Musa Manga, UNC Gillings School of Global Public Health, department of environmental sciences and engineering
Manga is a sanitation and environmental engineer whose research focuses on the planning, monitoring and improvement of sanitation and sludge management practices in the Global South. His research has an emphasis on pathogen and fecal hazard tracking in communities; life-cycle costing of water and sanitation programs; development, optimization and application of sustainable human excreta; wastewater and solid waste management technologies and strategies to achieve effective pathogen inactivation; and resource recovery.
Manga holds a Ph.D. in civil engineering from the University of Leeds.
Julian Rucker, UNC College of Arts & Sciences, department of psychology and neuroscience
Julian Rucker is interested in investigating the psychological factors shaping perceptions of, and motivations for, reducing racial inequality across several societal domains. His primary research examines how the lay tendency to associate racism with interpersonal biases, or with the structural disadvantage of racial groups, influences beliefs about societal racial inequality. His work also examines perceptions of racial progress in the U.S. and the psychological factors predicting and influencing vast overestimates of societal progress toward Black–white economic equality.
Rucker holds a Ph.D. in social psychology from Yale University.
Senay Yitbarek, UNC College of Arts & Sciences, department of biology
Senay Yitbarek’s research focuses on the community ecology of infectious diseases, with a focus on understanding how microbial interactions are shaped by host population structure. In his work, he combines experimental evolution approaches with mathematical modeling.
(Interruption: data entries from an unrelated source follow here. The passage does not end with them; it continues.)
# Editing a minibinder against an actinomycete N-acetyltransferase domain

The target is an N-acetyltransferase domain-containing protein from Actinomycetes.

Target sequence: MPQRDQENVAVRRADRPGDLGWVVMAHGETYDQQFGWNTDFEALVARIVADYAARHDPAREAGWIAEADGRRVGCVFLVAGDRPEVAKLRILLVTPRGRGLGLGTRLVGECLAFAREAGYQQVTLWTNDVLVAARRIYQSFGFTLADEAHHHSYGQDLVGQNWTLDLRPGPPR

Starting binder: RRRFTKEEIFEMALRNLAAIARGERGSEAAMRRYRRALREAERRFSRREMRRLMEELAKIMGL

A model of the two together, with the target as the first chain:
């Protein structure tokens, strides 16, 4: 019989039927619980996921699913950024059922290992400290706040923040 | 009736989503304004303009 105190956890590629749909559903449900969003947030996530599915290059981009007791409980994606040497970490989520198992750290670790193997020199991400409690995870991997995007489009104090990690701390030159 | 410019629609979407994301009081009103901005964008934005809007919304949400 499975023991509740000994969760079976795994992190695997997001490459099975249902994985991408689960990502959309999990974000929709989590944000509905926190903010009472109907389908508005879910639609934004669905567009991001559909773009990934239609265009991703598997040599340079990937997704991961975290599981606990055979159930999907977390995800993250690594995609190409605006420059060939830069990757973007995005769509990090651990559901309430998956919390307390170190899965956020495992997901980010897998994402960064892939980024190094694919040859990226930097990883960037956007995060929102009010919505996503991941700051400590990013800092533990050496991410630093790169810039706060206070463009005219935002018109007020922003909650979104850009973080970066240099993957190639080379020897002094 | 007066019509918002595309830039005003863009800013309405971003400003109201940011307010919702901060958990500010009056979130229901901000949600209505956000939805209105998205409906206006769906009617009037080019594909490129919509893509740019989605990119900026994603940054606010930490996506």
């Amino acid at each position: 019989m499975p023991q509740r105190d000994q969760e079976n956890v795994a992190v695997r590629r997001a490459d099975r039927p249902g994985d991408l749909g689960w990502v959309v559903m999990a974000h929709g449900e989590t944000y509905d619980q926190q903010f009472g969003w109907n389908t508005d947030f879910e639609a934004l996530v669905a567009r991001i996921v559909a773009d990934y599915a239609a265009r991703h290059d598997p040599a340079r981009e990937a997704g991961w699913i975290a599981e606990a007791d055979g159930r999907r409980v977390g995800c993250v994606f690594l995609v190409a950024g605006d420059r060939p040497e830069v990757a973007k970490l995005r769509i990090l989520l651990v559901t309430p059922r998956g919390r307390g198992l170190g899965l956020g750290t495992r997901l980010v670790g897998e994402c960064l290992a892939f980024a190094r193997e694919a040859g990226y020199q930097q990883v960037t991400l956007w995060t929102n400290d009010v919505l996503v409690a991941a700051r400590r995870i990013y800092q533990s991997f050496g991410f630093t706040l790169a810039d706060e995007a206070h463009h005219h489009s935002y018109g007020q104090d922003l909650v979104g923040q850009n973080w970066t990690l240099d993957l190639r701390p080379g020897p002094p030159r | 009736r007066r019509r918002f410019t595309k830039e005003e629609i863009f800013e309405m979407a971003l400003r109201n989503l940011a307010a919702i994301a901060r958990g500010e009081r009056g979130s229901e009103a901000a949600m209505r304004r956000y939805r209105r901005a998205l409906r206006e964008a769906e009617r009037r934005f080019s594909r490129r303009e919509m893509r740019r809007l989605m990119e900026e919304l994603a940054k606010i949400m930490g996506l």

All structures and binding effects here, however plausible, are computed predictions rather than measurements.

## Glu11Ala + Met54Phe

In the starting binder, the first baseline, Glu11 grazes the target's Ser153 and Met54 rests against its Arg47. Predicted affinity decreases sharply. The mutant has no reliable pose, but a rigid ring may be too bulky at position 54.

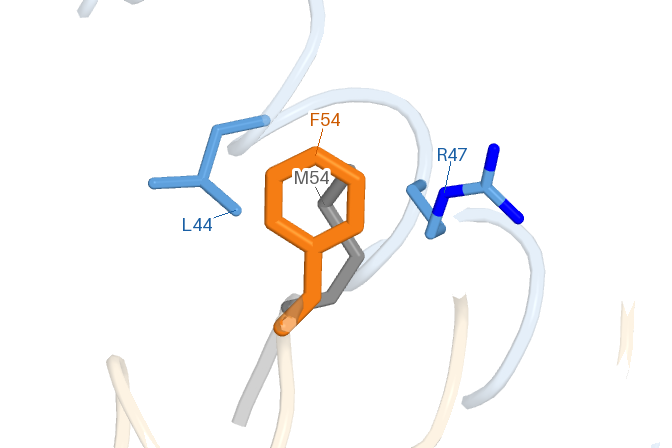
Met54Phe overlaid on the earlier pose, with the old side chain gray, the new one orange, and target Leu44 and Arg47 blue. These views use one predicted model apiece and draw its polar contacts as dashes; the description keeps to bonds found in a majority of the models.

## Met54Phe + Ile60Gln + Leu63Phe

He is also a postdoctoral fellow at the U.S. Department of Agriculture’s National Institute of Food and Agriculture and is the current president of the Black Ecologists organization within the Ecological Society of America.
Yitbarek received his Ph.D. in ecology and evolutionary biology from the University of Michigan, Ann Arbor. Before joining Carolina, Senay was an NSF Postdoctoral Fellow in Biology at the University of California, Berkeley.